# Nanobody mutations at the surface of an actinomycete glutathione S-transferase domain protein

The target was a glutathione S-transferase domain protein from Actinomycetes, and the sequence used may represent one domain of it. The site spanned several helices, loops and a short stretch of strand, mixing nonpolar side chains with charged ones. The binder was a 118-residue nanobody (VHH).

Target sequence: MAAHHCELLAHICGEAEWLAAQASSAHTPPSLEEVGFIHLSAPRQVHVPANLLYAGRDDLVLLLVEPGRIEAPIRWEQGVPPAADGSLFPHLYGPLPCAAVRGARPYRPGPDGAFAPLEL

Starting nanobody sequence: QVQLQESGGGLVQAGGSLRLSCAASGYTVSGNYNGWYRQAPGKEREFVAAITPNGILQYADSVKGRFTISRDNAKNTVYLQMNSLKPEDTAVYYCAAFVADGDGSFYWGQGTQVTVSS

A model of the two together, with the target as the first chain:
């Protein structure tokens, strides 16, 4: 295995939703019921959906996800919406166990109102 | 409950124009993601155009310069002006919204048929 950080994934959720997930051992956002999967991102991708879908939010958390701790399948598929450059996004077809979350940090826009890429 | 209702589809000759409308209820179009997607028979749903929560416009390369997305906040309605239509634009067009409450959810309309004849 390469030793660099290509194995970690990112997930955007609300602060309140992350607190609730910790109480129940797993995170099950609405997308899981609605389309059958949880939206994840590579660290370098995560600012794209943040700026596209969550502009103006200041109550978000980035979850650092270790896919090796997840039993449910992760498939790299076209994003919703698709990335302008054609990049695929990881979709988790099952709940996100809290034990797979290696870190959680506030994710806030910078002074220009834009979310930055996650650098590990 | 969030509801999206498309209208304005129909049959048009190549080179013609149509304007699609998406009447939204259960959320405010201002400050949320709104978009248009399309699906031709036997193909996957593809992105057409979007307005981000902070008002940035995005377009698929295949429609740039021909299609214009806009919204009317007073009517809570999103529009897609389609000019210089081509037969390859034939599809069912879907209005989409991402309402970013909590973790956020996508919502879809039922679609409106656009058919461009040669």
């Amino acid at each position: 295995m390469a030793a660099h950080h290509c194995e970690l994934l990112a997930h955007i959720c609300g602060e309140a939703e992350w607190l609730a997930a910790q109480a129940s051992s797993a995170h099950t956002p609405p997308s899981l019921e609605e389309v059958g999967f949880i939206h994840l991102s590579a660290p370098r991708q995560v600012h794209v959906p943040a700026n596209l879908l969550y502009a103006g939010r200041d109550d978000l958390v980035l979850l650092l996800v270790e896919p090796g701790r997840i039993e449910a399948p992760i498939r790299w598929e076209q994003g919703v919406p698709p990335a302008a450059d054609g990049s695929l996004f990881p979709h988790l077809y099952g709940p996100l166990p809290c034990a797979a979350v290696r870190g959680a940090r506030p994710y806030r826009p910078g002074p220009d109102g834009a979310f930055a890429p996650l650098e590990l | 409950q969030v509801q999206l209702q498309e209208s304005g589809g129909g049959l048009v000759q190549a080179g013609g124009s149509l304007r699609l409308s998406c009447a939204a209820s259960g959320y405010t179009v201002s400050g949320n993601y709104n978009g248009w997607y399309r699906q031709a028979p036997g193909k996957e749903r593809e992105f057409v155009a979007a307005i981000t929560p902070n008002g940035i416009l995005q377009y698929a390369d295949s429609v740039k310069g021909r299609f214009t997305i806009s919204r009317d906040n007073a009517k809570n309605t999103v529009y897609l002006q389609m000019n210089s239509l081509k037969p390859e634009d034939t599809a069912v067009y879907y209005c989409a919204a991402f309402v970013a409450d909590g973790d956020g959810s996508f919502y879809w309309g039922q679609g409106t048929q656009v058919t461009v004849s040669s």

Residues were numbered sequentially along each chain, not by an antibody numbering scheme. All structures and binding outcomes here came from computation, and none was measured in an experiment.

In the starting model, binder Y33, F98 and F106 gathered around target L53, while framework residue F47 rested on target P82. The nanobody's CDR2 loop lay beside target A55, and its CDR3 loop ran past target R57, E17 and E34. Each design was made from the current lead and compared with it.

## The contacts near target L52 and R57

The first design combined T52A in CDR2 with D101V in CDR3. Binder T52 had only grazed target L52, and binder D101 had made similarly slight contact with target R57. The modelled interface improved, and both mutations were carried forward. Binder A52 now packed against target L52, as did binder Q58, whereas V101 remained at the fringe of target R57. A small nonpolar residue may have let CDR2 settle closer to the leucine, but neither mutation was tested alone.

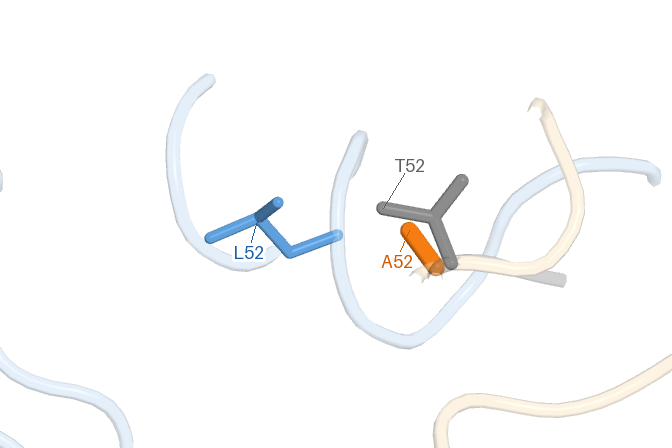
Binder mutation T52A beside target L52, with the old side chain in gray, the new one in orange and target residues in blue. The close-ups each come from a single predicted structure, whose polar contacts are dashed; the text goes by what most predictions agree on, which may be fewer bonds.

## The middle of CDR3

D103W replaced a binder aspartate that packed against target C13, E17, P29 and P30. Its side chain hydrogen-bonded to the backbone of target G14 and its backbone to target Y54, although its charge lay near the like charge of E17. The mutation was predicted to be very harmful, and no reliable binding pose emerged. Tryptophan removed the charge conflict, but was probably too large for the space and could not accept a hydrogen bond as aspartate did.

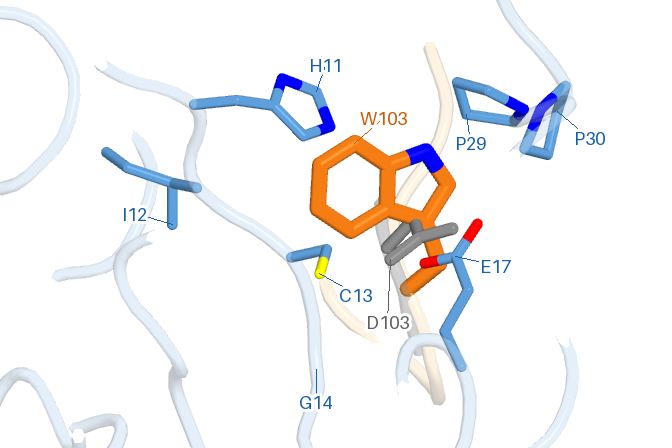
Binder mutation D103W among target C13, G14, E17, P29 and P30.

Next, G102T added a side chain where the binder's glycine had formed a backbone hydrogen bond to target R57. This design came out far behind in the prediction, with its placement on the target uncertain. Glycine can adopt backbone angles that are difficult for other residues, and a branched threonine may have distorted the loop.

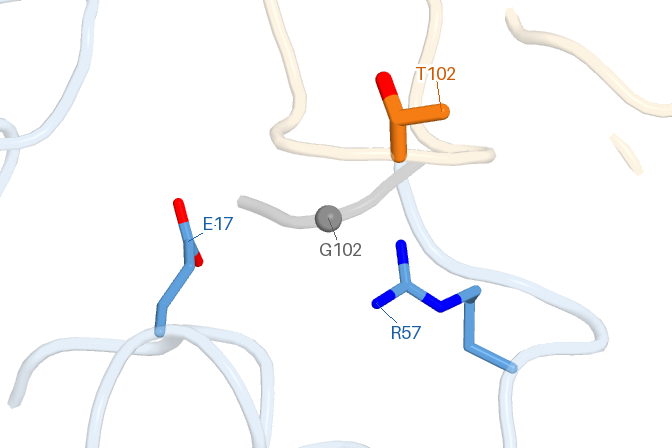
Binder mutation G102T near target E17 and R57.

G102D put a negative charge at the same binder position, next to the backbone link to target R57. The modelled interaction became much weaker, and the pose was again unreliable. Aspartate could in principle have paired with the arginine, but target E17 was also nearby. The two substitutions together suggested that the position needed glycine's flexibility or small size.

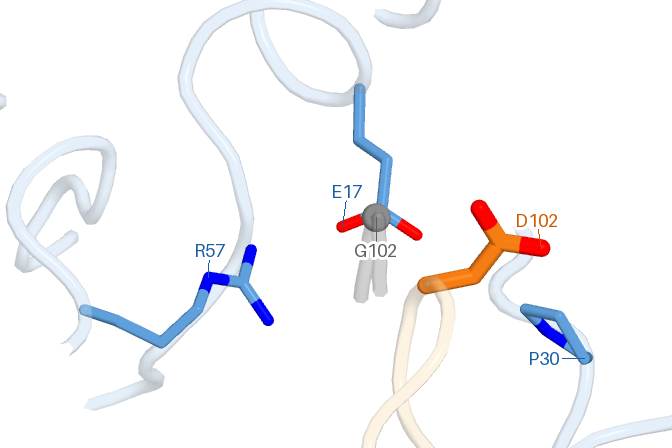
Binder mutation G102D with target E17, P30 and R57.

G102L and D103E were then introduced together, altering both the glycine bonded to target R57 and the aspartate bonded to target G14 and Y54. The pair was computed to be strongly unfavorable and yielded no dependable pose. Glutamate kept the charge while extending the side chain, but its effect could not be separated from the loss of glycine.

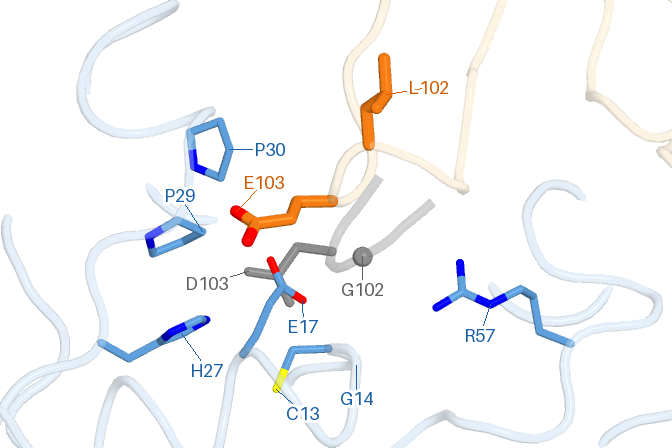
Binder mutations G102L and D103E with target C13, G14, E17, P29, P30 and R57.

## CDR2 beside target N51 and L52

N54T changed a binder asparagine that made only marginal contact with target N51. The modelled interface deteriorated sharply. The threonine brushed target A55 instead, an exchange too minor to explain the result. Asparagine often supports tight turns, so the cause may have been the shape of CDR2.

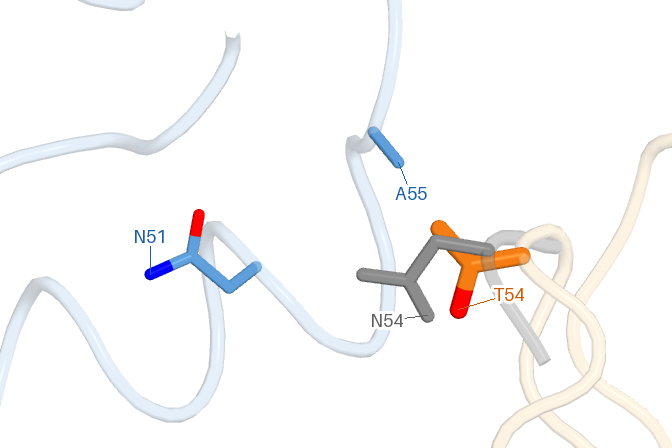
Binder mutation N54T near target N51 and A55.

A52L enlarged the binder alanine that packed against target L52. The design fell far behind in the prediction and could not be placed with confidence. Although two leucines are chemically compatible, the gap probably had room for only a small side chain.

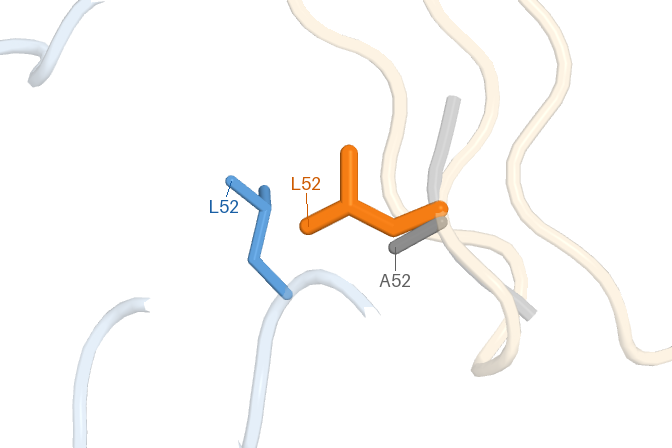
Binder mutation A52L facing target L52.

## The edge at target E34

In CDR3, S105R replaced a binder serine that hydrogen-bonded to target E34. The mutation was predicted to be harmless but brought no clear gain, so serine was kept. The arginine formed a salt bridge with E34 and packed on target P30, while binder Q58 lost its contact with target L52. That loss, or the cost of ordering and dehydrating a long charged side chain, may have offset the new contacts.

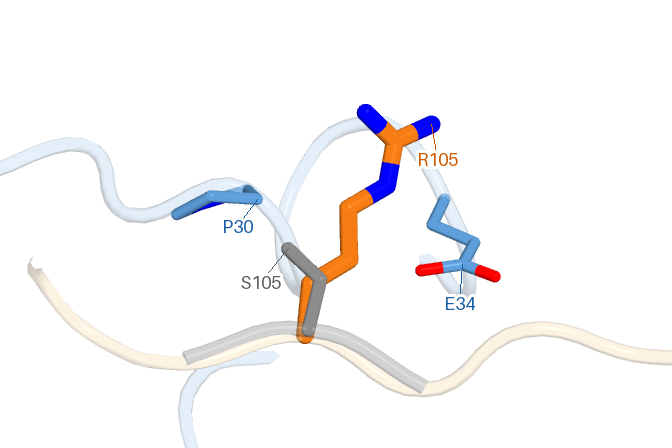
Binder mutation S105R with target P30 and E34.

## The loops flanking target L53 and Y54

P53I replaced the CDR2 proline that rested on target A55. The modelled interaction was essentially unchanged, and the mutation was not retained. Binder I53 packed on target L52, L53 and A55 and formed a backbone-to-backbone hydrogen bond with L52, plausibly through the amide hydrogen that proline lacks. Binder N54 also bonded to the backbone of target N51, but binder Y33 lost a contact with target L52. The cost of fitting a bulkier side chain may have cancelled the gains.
■ ■ ■
Your objective: From the listing, count how many lines contain the string "mutations", and answer with the number by itself.

Exercise solution: 3